Ramazan ayında en çok tercih edilen tatlılardan biri olan güllaç, raflarda yerini almaya başladı. Tatlıcıların raflarını süsleyen güllaç hafif ve kalorisi az bir tatlı olmasından dolayı iftar sofralarında en çok tercih edilen tatlılar arasında yer alıyor. Türk mutfağının geleneksel tatlılarından olan güllacı yaparken malzemelerin taze olmasına dikkat edilmesi gerekiyor. Tatlı ustaları güllaç yaparken taze malzemelerin kullanılmasının lezzet açısından önem taşıdığını söylüyor. Evde yapmayıp tatlıcılardan satın almak isteyenlere ise güvenilir işletmelerden almaları öneriliyor.
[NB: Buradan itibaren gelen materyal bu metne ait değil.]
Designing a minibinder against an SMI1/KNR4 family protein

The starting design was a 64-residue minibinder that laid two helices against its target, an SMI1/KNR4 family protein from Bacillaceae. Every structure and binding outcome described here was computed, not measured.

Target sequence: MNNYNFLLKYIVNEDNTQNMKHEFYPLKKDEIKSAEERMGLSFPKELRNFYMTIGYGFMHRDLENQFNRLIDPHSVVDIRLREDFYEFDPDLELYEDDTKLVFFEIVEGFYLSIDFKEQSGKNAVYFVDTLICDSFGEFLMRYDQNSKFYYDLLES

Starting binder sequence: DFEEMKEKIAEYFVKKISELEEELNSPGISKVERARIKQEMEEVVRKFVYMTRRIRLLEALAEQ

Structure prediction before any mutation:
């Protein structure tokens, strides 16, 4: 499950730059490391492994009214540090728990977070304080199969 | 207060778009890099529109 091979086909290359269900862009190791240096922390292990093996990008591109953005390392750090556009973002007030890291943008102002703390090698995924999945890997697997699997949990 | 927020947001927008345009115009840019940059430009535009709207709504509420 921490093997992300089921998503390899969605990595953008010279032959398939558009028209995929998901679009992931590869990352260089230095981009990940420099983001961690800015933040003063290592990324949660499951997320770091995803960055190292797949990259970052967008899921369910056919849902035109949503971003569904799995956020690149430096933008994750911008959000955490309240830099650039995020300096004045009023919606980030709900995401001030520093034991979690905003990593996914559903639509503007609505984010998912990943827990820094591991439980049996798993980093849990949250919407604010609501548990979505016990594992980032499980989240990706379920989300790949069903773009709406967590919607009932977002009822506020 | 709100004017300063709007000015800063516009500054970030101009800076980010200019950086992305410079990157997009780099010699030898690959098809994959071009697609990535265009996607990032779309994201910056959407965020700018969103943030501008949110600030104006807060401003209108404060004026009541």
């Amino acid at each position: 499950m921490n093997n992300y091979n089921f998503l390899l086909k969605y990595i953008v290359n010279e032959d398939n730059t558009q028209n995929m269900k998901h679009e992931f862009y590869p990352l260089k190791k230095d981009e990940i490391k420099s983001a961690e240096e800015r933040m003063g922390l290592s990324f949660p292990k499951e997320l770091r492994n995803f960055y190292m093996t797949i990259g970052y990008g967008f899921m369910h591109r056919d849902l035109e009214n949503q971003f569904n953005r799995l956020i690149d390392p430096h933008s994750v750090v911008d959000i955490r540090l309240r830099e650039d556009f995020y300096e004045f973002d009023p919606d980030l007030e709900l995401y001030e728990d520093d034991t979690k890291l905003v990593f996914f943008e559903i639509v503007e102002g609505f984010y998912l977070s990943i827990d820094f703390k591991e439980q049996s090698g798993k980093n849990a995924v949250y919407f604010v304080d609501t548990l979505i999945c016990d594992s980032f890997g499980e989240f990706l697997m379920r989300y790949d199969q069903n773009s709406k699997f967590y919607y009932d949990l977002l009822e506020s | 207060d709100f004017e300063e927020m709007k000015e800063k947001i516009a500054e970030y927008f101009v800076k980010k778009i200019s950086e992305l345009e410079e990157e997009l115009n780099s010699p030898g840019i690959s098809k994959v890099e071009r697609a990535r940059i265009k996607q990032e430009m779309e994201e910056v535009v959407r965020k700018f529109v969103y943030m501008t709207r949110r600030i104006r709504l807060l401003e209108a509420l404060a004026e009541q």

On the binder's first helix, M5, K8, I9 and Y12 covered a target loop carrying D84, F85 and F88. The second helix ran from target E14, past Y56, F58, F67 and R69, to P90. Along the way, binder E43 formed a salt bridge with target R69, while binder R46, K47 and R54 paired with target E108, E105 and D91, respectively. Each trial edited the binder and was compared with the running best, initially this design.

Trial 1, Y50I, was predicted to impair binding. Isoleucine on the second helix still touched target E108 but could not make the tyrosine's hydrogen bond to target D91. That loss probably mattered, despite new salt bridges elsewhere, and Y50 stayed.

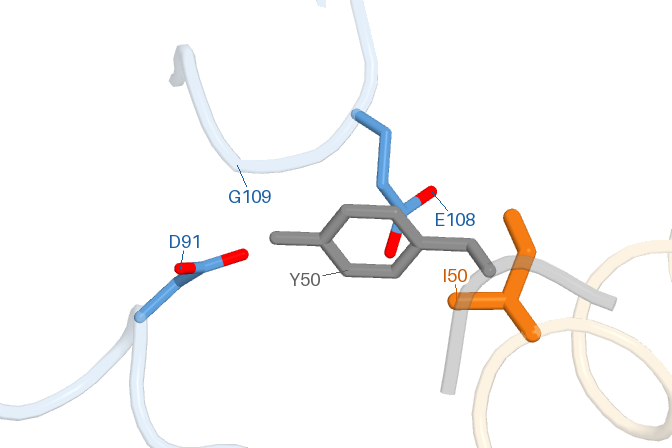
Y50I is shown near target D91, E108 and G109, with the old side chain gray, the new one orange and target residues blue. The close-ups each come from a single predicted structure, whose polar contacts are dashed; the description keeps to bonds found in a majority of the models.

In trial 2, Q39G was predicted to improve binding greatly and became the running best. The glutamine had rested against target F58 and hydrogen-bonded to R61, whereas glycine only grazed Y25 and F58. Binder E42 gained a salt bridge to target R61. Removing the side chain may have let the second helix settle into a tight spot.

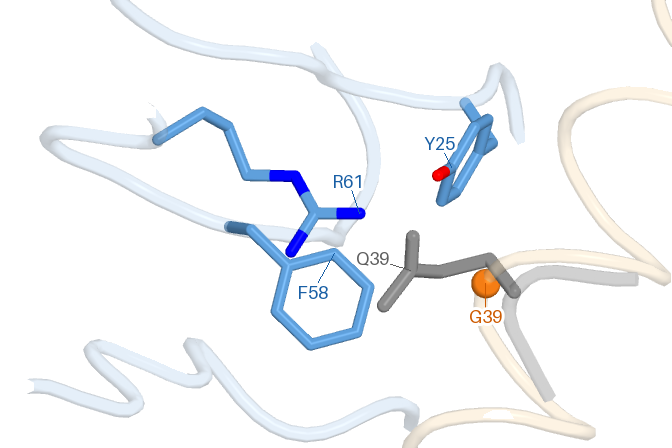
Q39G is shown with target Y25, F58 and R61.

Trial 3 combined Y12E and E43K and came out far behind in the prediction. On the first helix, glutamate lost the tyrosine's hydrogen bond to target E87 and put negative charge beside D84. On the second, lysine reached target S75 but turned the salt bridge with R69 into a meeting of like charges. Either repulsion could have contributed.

Güllaç yapımıyla ilgili bilgi veren ünlü baklavacı Nadir Güllü, ’’Güllaç için önce kaliteli hammadde lazım. Süt taze ve kaliteli olmalı, güllaç yapraklarının kenarı ve ortası ince şeffaf olmalı. Taze fındık, taze hindistan cevizi, taze fıstık ve kiraz kullanılmalı. Süt kaynatıldığında şeker koyulur ve sütün ısısı ılıkla çok sıcağın ortasında olmalı. Güllaç yapımında sütün püf noktası ısısı. Bol süt kullanılmalı. Güllaç yapımı kolay bir tatlı değil, ustalık isteyen bir yapımı var’’ dedi.
’’Kaliteli güllacın kilosu 80 lira civarında’’
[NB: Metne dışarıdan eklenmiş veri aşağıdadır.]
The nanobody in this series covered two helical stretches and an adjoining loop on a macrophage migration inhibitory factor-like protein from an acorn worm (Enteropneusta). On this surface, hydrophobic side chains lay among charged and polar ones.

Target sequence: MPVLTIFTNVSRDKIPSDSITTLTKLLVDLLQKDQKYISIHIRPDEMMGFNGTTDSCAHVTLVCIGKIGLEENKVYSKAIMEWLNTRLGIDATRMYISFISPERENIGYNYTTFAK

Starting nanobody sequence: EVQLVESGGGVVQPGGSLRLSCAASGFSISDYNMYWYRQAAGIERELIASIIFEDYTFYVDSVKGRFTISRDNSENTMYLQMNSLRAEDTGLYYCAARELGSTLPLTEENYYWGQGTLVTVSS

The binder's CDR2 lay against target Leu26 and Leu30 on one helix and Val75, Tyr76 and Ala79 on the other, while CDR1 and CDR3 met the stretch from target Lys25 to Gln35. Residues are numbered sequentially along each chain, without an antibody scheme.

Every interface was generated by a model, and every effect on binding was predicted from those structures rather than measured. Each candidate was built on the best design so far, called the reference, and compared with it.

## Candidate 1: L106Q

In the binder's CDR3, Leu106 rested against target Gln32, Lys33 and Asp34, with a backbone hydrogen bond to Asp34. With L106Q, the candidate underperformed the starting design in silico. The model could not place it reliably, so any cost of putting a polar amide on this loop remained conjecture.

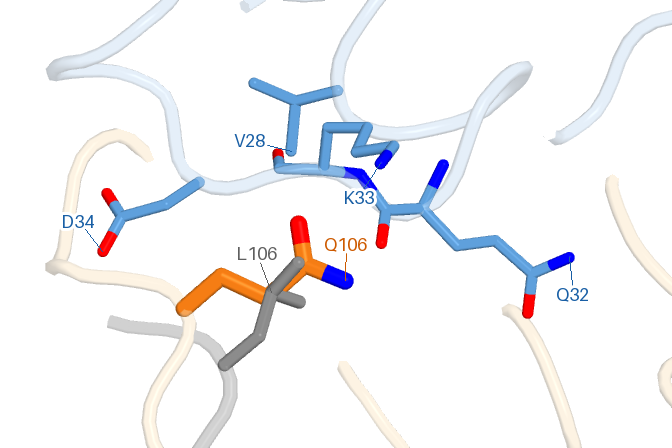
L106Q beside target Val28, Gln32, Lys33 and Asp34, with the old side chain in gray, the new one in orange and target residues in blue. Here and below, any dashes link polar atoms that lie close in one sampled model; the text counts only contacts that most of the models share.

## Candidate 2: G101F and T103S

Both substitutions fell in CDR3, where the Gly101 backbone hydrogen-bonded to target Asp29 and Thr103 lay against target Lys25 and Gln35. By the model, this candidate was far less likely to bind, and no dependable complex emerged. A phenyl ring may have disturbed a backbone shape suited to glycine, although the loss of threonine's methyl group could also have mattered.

Güllaç alırken güvenilir, bilindik işletmelerin tercih edilmesi gerektiğini de aktaran Nadir Güllü, ’’Güllacın malzemelerinin bol olması maliyetini de arttırır. 150-200 gram güllaç yiyenlere 100 gram yiyip kaliteli olanı yemesini öneriyorum. Vatandaşlarımız aldıkları firmaları doğru seçsinler, merdiven altı yerlerden uzak dursunlar. Kaliteli güllacın kilosu 80 lira civarındadır. Vatandaşlarımız güllacı aldığı yerleri araştırsınlar’’ şeklinde konuştu.
Lezzetli bir güllaç için olmazsa olmazları anlatan Hafız Mustafa 1864’ün Yönetim Kurulu Başkanı Avni Ongurlar, Güllaç yufkasının çok ince ve hassas bir yapıda olduğunu bu sebeple yufkayı sütle ıslatarak tepsiye dizmenin çok önemli bir detay olduğunu iletti. Baklava yufkasıyla güllaç yufkasının karıştırılmaması gerektiğini de aktaran Ongurlar, ’’Ramazan denince akla ilk olarak güllaç geliyor. Bizler de bu önemli lezzeti yaparken çok özenli davranıyoruz. Kullanacağımız ham maddelerin en iyisini seçiyor ve bu konuda taviz vermiyoruz. En güzel kelebek cevizini alıyor ve şeker olarak da sadece pancar şekeri kullanıyoruz. Sütümüzü mandıradan temin ediyoruz ve yarı manda yarı inek sütünü karıştırarak güllacımızı yaparken kullanıyoruz. Daha sonra güllacımızı yaprak yaprak baklava misali ıslatıp tepsimize diziyoruz. Güllaç yufkasının çok ince bir şekilde açılması çok önemli bir detay. Baklava yufkasıyla karıştırılabiliyor ancak farkı şurada; baklava yufkası kendi öz hamuruyla açılıyor, güllaç yufkası ise nişastayla yapılıyor. Güllaç yufkası kuru olduğu için sütle yumuşatarak tepsiye dizmek gerekiyor. Dizme işlemine başladıktan sonra, orta kısma ceviz döşeyip üstüne tekrar yufkamızı diziyoruz. Tepsimizi bitirirken de sunum ve servis için üzerini güzel bir şekilde süslüyoruz’’ diye konuştu.